The world-famous Great Marib Dam was bombed for the first time in May. Dating back to the eighth century B.C., the dam was 50 feet high and 2,100 feet wide, almost twice the width of the Hoover Dam. It was a wonder of the ancient world, watering the region for 1,000 years. Marib was the capital of the Sabaean Kingdom, ruled by the Biblical Queen of Sheba. Last month the province became the latest front-line battleground for coalition troops and the Houthi forces.
In the remote desert of Al-Jawf, more than 100 miles northeast of Sanaa, Baraqish, the country’s most impressive pre-Islamic metropolis, reached its zenith in the fifth century B.C. and remained inhabited up until the 19th century. On August 18, the imposing 40-foot-high, unbroken stone curtain that had protected the city for some 2,500 years was bombed by the coalition, destroying a section of the ancient wall.
Anthropologist and historian Francesco G. Fedele, who worked in Yemen for almost a decade — including three years in Baraqish — as a member of the Italian Archaeological Mission to Yemen, says the city’s temple to the god of healing, Nakrah, was destroyed by the Saudi-led bombing. Pictures of the site after further strikes on September 13 confirmed his worst fears.
A second ancient temple to the god of thunderstorms and rain, Athar dhu-Qabd, was also mostly lost to the aerial assaults. The joint Italian-Yemeni team excavated and painstakingly restored both temples as part of a 25-year project that ran from 1990. The shrines were cultural treasures for the whole Arabian Peninsula.
The Houthi-run state news agency, Saba, reported further airstrikes hit the northern wall of Baraqish and the temples on October 14, although the claim could not be immediately verified.
A small museum housing the most precious finds from the team’s excavations was similarly reduced to piles of shattered stone in September, says Fedele.

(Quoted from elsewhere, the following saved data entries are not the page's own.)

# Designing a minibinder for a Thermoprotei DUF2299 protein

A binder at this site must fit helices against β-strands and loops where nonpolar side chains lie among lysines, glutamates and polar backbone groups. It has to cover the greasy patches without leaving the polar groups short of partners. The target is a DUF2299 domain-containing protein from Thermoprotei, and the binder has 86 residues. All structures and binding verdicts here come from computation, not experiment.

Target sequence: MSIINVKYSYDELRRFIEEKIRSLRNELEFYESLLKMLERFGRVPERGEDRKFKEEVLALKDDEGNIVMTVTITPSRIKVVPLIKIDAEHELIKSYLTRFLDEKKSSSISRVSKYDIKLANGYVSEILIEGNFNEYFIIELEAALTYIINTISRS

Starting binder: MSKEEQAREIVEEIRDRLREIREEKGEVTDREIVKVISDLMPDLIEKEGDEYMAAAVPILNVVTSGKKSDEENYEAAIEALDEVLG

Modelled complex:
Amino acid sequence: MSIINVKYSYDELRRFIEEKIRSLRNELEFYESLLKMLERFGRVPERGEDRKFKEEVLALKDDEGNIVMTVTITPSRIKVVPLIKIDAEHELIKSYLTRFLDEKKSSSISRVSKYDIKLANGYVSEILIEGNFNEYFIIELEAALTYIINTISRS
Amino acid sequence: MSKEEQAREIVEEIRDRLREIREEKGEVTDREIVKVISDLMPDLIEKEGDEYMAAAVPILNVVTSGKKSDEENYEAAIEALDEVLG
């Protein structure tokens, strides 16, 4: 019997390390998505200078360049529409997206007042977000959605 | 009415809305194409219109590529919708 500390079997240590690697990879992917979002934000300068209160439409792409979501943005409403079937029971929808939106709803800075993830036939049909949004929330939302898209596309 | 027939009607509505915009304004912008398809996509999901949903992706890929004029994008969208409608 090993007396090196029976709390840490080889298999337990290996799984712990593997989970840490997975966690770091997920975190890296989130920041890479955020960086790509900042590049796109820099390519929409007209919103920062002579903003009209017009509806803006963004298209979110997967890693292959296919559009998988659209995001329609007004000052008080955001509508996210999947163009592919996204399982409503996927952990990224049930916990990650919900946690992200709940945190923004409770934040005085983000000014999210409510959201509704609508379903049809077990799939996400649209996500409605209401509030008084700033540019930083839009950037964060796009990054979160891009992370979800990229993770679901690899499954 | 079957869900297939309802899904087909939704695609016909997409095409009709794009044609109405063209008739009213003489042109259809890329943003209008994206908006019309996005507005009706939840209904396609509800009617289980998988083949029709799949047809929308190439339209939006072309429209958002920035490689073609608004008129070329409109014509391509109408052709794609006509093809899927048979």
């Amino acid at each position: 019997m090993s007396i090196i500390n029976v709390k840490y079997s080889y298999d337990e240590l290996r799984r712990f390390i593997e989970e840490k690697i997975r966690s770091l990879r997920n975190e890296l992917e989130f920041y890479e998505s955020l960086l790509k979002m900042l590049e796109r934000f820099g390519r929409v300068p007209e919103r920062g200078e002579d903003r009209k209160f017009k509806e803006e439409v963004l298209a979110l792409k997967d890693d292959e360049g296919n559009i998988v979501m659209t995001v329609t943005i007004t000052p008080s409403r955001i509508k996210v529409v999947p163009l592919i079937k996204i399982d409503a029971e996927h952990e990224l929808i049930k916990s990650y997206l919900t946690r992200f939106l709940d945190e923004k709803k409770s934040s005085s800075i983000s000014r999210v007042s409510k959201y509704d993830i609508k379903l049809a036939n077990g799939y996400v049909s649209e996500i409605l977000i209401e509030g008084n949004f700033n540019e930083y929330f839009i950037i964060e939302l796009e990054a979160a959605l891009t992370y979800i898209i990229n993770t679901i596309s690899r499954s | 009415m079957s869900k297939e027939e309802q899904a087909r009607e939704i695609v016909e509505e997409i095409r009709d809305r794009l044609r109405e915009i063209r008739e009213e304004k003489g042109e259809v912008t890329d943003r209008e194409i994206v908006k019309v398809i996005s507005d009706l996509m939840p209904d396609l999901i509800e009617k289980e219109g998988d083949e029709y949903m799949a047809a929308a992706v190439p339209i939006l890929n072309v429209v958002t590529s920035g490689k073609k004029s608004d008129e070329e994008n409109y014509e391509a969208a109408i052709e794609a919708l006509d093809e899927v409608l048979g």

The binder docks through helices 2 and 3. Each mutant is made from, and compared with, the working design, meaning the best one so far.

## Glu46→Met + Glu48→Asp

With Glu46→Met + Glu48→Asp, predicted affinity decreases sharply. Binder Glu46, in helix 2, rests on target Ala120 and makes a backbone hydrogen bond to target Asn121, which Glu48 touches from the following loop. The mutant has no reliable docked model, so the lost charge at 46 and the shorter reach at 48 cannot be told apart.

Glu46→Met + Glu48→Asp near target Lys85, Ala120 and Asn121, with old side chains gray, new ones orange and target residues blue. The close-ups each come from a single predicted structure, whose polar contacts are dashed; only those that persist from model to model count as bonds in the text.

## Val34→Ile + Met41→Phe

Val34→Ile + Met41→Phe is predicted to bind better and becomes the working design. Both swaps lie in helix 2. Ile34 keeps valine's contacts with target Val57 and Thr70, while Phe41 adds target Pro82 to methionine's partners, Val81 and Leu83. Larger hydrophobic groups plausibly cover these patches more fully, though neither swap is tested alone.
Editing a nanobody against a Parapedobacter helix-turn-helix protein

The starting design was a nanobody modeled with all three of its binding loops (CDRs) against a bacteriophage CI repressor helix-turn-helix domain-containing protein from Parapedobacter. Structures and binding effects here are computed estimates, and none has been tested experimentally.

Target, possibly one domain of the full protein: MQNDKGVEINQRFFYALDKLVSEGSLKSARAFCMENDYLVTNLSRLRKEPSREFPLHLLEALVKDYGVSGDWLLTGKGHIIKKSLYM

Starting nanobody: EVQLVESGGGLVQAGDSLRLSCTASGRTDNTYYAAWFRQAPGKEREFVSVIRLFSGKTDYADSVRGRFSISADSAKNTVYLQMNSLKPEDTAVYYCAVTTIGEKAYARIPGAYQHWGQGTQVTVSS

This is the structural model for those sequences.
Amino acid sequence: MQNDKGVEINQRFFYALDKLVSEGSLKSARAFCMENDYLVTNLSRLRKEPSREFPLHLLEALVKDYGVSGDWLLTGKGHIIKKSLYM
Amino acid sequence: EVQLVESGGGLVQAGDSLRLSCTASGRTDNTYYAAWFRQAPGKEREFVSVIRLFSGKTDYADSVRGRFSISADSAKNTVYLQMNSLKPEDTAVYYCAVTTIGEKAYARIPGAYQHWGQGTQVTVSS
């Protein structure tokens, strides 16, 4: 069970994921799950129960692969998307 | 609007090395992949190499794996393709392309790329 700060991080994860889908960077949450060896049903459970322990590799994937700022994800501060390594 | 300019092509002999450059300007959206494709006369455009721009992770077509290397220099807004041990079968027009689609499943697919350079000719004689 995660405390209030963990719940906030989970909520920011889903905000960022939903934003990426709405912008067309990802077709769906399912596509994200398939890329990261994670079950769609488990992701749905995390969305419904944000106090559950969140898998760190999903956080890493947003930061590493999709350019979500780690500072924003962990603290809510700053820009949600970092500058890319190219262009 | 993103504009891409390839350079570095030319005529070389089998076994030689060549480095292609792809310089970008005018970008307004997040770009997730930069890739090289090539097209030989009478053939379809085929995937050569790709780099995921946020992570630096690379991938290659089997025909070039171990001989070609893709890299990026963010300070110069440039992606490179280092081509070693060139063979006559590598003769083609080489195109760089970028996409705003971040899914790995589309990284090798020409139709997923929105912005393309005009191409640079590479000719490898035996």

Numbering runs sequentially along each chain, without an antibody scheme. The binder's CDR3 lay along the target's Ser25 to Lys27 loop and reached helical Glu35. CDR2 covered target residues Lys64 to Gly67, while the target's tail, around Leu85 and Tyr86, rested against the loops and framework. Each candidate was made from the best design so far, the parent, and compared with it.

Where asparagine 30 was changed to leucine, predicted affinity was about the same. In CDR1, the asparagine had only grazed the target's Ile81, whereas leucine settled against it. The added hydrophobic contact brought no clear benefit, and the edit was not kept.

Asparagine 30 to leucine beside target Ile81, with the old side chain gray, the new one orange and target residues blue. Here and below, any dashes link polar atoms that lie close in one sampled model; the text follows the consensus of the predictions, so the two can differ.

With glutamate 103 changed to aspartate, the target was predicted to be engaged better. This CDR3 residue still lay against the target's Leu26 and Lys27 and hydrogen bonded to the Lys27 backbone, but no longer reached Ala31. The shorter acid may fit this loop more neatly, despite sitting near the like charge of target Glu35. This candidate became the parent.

On September 17, Irina Bokova, director general of UNESCO, deplored “the senseless destruction of one of the richest cultures in the Arab region.”
One of the great religious centers of ancient Arabia, Sirwah, just 75 miles east of Sanaa, was damaged earlier in the conflict, and is under renewed threat from waves of intensive airstrikes carried out since Saudi-coalition troops pushed into the district in early October. While deliberate demolition by ISIS of ancient artifacts and historic sites in Iraq and Syria has been widely reported and denounced, the reaction to the Saudi-led coalition laying waste to Yemen’s cultural history, in what some archaeologists say is a pattern of systematic targeting of the country’s heritage, is comparatively subdued.

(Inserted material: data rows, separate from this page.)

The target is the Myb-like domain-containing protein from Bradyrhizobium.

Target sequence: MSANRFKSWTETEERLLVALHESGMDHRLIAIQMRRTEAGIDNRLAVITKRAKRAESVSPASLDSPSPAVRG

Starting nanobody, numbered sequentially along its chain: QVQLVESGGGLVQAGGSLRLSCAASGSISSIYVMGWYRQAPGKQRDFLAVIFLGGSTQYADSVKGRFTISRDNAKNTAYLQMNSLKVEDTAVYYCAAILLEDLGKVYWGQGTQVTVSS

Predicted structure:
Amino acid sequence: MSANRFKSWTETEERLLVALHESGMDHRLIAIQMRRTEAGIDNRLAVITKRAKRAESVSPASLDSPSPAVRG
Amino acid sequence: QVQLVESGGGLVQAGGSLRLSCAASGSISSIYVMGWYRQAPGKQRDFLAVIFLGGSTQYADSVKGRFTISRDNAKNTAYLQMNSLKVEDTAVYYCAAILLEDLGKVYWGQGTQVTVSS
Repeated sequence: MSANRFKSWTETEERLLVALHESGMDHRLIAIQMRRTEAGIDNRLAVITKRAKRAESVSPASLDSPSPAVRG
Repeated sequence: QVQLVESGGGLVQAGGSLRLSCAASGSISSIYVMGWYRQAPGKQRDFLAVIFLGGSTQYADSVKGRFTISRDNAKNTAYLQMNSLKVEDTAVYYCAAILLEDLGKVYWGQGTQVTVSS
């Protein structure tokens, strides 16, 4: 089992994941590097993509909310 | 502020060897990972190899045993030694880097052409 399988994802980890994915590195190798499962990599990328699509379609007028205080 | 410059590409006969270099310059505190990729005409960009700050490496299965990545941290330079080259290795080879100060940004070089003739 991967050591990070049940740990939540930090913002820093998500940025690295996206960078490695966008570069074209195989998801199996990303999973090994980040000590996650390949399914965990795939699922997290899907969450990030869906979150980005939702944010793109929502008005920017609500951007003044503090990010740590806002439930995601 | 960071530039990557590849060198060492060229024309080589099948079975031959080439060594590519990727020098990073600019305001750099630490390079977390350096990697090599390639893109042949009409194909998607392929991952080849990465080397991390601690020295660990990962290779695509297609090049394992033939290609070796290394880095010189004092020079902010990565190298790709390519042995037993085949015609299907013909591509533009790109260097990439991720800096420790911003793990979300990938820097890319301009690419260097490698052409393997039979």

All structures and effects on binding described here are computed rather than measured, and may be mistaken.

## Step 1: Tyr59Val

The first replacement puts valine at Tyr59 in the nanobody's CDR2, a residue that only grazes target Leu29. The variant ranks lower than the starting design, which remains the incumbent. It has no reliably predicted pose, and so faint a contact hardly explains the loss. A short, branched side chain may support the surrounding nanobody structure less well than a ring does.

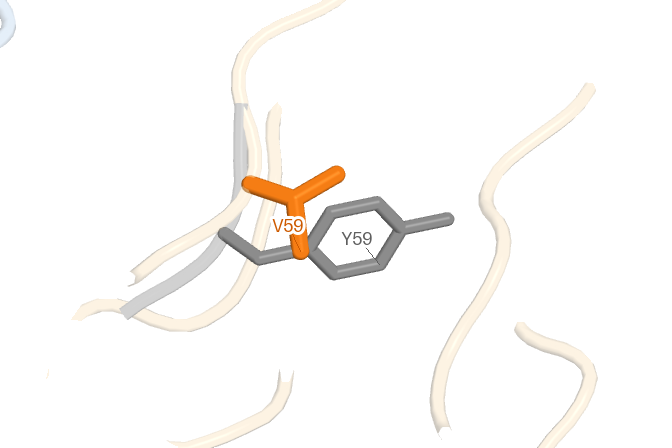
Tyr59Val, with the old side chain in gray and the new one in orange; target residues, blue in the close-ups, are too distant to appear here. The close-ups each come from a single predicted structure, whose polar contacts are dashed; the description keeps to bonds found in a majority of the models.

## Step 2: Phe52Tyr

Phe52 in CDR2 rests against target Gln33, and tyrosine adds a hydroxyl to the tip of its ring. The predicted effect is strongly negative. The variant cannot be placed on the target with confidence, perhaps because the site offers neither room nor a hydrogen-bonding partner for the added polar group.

“We are dealing here with unnecessary and possibly wanton destruction … by the Saudi Arabian army,” said Fedele. “It is sad that such a conduct by the Saudis is not being condemned and, worse still, is kept under silence by conniving governments particularly in North America.”

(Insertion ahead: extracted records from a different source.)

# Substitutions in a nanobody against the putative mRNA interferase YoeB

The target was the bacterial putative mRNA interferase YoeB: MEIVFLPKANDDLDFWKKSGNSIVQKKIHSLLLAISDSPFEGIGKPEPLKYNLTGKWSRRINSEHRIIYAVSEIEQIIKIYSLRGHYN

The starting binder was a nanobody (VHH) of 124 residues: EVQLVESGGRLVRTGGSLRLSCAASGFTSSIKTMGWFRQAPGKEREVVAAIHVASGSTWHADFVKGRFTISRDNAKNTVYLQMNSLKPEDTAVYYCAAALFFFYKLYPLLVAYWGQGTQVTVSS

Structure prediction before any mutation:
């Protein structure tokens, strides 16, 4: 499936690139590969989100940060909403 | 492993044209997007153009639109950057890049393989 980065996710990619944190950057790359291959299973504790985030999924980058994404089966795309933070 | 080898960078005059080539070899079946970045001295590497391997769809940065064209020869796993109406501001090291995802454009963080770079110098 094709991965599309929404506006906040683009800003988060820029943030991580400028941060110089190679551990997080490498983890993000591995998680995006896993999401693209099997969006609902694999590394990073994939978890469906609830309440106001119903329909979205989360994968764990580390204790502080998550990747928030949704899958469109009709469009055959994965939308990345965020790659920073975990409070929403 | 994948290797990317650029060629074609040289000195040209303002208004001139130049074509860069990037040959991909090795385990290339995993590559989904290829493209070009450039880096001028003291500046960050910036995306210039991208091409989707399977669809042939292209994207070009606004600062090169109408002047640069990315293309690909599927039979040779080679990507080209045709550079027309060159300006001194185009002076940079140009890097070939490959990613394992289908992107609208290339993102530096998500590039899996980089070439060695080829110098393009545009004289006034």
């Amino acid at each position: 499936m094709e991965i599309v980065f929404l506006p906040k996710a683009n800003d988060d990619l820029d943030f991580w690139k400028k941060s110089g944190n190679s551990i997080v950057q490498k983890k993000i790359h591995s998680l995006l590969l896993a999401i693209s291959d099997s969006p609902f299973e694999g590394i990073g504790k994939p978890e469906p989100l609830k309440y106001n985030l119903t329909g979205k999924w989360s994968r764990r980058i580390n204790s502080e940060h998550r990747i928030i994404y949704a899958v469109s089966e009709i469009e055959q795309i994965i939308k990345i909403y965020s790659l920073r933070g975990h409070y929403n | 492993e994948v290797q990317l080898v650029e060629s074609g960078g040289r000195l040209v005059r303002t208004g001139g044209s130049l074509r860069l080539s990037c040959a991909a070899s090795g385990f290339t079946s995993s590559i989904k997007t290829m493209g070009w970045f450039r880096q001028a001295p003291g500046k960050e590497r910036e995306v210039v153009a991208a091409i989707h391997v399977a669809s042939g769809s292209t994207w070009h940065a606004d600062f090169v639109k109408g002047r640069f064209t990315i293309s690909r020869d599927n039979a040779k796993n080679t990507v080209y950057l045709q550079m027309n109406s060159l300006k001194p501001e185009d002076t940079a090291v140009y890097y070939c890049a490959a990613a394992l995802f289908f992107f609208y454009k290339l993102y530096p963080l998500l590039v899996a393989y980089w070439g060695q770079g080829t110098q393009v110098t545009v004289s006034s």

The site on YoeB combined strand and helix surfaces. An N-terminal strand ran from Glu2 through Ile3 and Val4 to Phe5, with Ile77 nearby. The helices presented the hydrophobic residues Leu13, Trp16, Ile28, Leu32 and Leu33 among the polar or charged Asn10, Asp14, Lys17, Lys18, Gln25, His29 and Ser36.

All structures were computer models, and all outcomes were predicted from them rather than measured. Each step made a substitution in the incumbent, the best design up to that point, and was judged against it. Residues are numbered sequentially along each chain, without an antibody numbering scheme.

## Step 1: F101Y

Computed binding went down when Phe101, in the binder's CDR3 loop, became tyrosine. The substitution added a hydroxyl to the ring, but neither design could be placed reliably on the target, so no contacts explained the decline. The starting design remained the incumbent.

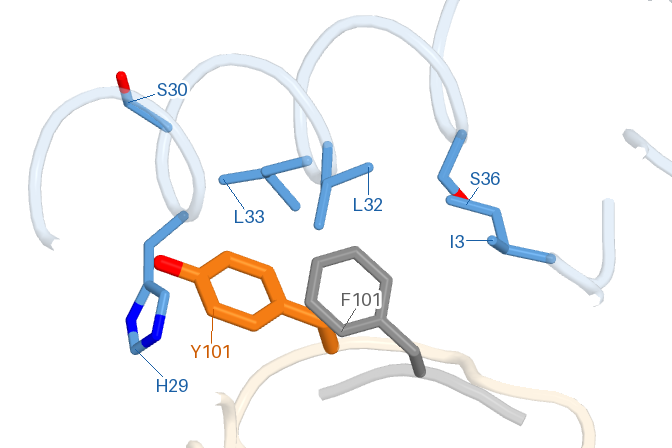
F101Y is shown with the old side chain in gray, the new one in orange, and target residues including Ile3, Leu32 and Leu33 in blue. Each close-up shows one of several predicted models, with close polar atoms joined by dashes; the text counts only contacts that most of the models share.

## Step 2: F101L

Meanwhile in the besieged city of Taiz, the Houthi-Saleh forces seized the prominent Al-Qahira Citadel, perched on a mountain spur hundreds of feet above the city, before it was repeatedly bombed. Now, those fighters are blocking water, food, and medicine — already in short supply due to a coalition-imposed naval blockade of the county — from entering parts of the city not under their control. Staring up at what little remains of the 1,000-year-old castle from outside a hospital, unable to treat patients due to a lack of medical supplies, one manager admitted concern for the country’s heritage could seem irrational.
“We can’t think about the past, or the future,” the manager said. “We’re too busy trying to survive the present.”